History: L. 1972, ch. 52, § 61;
L. 1988, ch. 99, § 26;
Revived and amend., L. 1988, ch. 100, § 26;
L. 1992, ch. 270, § 11;
L. 1993, ch. 163, § 3;
L. 2004, ch. 143, § 33; Jan. 1, 2005.
Article 65.--MEETINGS, ELECTIONS, VOTING AND NOTICES
17-6508.Voting trusts and other voting
agreements.
(a) One or more stockholders, by agreement in writing, may deposit capital
stock of an original issue with or transfer capital stock to any person or
persons, or entity or entities authorized to act as trustee, for the purpose of
vesting in such person or persons, entity or entities, who may be designated
voting trustee, or voting trustees, the right to vote thereon for any period of
time determined by such agreement, upon the terms and conditions stated in such
agreement. The agreement may contain any other lawful provisions not
inconsistent with such purpose. After the filing of a copy of the agreement in
the registered office of the corporation in this state, which copy shall be
open to the inspection of any stockholder of the corporation, or any
beneficiary of the trust under the agreement, daily during business hours,
certificates of stock or uncertificated stock shall be issued to the voting
trustee or trustees to represent any stock of an original issue so deposited
with such voting trustee or trustees, and any certificates of stock or
uncertificated stock so transferred to the voting trustee or trustees shall be
surrendered and canceled and new certificates or uncertificated stock therefor
shall be issued to the voting trustee or trustees. In the certificates so
issued, if any, it shall be stated that they are issued pursuant to such
agreement, or in the case of uncertificated shares, contained in the notice
sent pursuant to subsection (f) of K.S.A. 17-6401, and amendments thereto, and
that fact shall also be stated in the stock ledger of the corporation.
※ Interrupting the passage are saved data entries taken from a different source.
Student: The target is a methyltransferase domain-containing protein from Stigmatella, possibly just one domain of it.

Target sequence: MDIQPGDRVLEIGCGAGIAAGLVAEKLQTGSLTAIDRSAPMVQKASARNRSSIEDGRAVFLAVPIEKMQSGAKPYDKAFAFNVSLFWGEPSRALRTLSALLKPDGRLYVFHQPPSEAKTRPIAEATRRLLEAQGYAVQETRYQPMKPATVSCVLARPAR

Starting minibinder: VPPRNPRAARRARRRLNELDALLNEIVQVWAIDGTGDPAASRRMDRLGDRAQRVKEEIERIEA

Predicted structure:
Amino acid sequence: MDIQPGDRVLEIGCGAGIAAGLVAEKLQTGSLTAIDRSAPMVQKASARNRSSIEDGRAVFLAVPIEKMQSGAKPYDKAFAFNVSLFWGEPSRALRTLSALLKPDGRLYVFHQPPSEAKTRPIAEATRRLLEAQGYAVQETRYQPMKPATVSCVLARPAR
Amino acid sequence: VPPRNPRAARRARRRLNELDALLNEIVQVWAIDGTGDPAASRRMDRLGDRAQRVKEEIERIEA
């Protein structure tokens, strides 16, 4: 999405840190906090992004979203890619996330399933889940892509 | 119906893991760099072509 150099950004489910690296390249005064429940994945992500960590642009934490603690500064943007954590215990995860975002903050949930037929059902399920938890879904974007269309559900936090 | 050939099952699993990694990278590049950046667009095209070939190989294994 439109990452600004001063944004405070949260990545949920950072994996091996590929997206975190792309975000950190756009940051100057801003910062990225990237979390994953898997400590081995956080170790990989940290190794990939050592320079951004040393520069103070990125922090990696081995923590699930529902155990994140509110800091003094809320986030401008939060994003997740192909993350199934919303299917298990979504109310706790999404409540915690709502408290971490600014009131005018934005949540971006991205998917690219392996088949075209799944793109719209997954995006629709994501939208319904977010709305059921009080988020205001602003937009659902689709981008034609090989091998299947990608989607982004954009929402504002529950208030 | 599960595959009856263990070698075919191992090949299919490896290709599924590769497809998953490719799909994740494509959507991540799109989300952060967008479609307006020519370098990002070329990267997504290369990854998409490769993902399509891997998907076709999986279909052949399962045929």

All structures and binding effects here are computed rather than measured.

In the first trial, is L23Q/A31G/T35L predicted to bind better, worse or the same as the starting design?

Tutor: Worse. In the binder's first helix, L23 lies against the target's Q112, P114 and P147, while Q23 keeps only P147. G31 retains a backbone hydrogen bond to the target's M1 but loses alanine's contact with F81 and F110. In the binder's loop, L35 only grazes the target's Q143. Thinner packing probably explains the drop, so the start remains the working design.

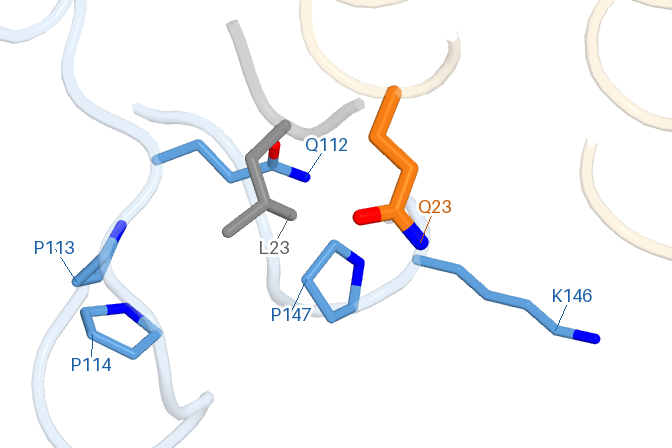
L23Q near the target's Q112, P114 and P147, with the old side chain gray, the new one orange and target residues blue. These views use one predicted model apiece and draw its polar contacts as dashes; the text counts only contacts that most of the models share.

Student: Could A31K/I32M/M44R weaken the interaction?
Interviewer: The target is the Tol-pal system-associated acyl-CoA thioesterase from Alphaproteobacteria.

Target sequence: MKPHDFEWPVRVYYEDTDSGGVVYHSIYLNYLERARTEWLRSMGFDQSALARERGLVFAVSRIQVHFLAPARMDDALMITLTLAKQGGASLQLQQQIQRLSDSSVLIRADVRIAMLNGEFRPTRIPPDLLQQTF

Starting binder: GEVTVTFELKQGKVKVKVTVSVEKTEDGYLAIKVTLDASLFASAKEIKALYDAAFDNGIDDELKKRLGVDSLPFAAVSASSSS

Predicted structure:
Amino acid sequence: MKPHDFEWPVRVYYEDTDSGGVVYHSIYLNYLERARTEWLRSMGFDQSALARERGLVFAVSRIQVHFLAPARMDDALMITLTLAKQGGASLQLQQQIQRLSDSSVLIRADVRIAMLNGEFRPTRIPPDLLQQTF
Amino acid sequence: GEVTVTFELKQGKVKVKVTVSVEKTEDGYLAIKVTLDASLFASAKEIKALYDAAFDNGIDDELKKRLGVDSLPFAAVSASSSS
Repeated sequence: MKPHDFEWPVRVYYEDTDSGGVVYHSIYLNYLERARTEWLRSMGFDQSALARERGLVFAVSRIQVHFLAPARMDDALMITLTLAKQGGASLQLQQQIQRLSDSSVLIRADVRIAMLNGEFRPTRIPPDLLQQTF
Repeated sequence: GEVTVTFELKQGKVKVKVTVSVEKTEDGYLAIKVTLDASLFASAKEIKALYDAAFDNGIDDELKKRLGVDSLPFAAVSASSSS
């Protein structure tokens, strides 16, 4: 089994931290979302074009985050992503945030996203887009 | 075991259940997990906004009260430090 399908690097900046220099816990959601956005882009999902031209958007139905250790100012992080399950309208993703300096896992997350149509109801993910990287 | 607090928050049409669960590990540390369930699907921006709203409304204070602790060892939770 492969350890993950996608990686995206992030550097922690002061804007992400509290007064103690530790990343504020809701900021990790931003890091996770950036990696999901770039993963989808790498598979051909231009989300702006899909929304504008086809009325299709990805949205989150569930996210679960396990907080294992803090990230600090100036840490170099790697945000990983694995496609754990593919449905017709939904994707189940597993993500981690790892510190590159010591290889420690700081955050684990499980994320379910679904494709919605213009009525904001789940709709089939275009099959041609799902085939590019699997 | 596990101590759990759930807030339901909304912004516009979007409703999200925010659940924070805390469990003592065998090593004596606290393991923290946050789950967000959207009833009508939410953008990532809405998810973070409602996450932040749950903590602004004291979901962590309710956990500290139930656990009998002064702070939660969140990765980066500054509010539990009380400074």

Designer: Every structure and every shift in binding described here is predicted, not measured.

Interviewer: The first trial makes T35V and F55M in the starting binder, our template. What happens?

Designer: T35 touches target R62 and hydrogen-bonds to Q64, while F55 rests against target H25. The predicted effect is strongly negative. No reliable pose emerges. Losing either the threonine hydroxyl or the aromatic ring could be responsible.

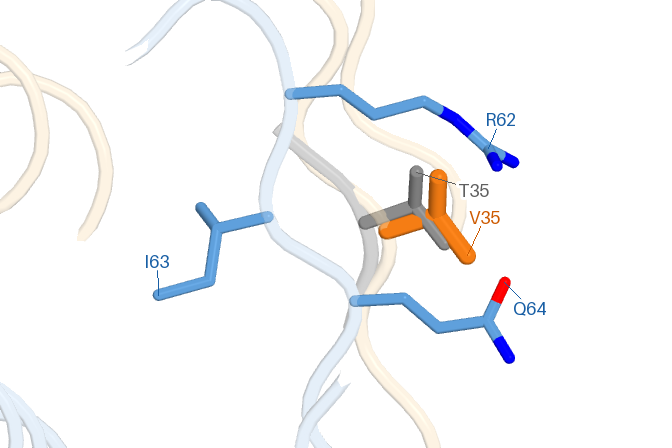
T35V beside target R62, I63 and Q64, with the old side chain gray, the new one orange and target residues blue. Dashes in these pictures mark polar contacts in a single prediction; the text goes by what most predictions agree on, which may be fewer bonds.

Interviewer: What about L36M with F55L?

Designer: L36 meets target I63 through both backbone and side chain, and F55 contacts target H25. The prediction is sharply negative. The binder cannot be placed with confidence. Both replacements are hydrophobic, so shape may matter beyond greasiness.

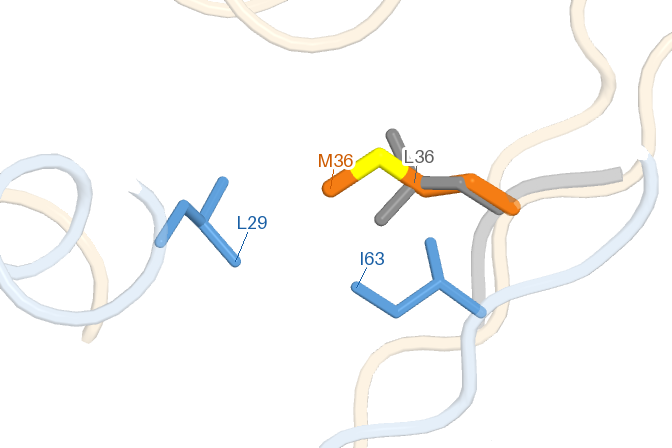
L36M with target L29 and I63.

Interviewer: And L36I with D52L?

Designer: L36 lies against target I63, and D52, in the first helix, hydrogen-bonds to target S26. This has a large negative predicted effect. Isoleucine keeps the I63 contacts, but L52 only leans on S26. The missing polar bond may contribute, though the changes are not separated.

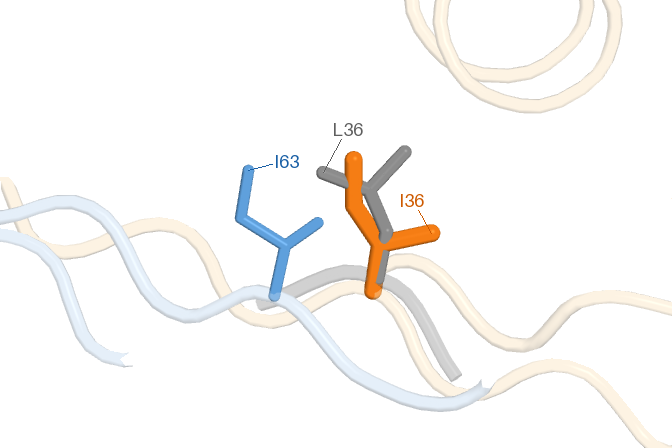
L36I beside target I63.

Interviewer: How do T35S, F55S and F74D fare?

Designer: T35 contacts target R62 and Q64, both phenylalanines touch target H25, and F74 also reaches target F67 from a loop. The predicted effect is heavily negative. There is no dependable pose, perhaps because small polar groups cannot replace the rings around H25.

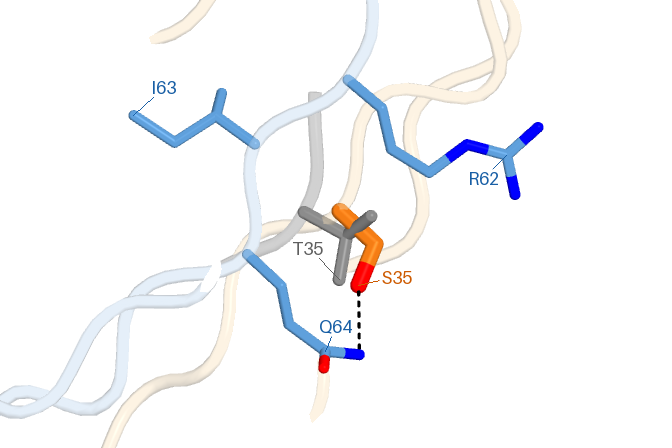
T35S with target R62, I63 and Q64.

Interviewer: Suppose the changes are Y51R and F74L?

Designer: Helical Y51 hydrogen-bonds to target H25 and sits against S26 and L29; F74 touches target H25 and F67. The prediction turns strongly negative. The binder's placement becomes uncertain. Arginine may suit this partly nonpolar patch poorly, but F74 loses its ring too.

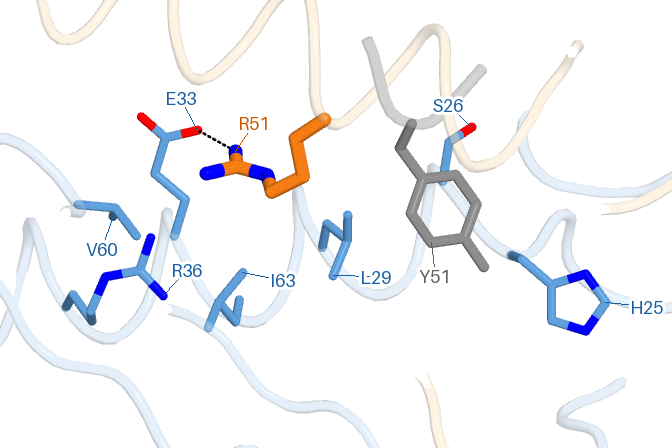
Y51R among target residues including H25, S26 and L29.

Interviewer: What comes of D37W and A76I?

The
voting trustee or trustees may vote the stock so issued or transferred during
the period specified in the agreement. Stock standing in the name of the voting
trustee or trustees may be voted either in person or by proxy, and in voting
the stock, the voting trustee or trustees shall incur no responsibility as
stockholder, trustee or otherwise, except for such voting trustee's or
trustees' individual malfeasance. In any case where two or more persons or
entities are designated as voting trustees, and the right and method of voting
any stock standing in their names at any meeting of the corporation are not
fixed by the agreement appointing the trustees, the right to vote the stock and
the manner of voting it at the meeting shall be determined by a majority of the
trustees, or if they be equally divided as to the right and manner of voting
the stock in any particular case, the vote of the stock in such case shall be
divided equally among the trustees.
(b) Any amendment to a voting trust agreement shall be made by a written
agreement, a copy of which shall be filed in the registered office of the
corporation in this state.
(c) An agreement between two or more stockholders, if in writing and signed
by the parties thereto, may provide that in exercising any voting rights, the
shares held by them shall be voted as provided by the agreement, or as the
parties may agree, or as determined in accordance with a procedure agreed
upon by them.
(d) This section shall not be deemed to invalidate any voting or other
agreement among stockholders or any irrevocable proxy which is not
otherwise illegal.
History: L. 1972, ch. 52, § 61;
L. 1988, ch. 99, § 26;
Revived and amend., L. 1988, ch. 100, § 26;
L. 1992, ch. 270, § 11;
L. 1993, ch. 163, § 3;
L. 2004, ch. 143, § 33; Jan. 1, 2005.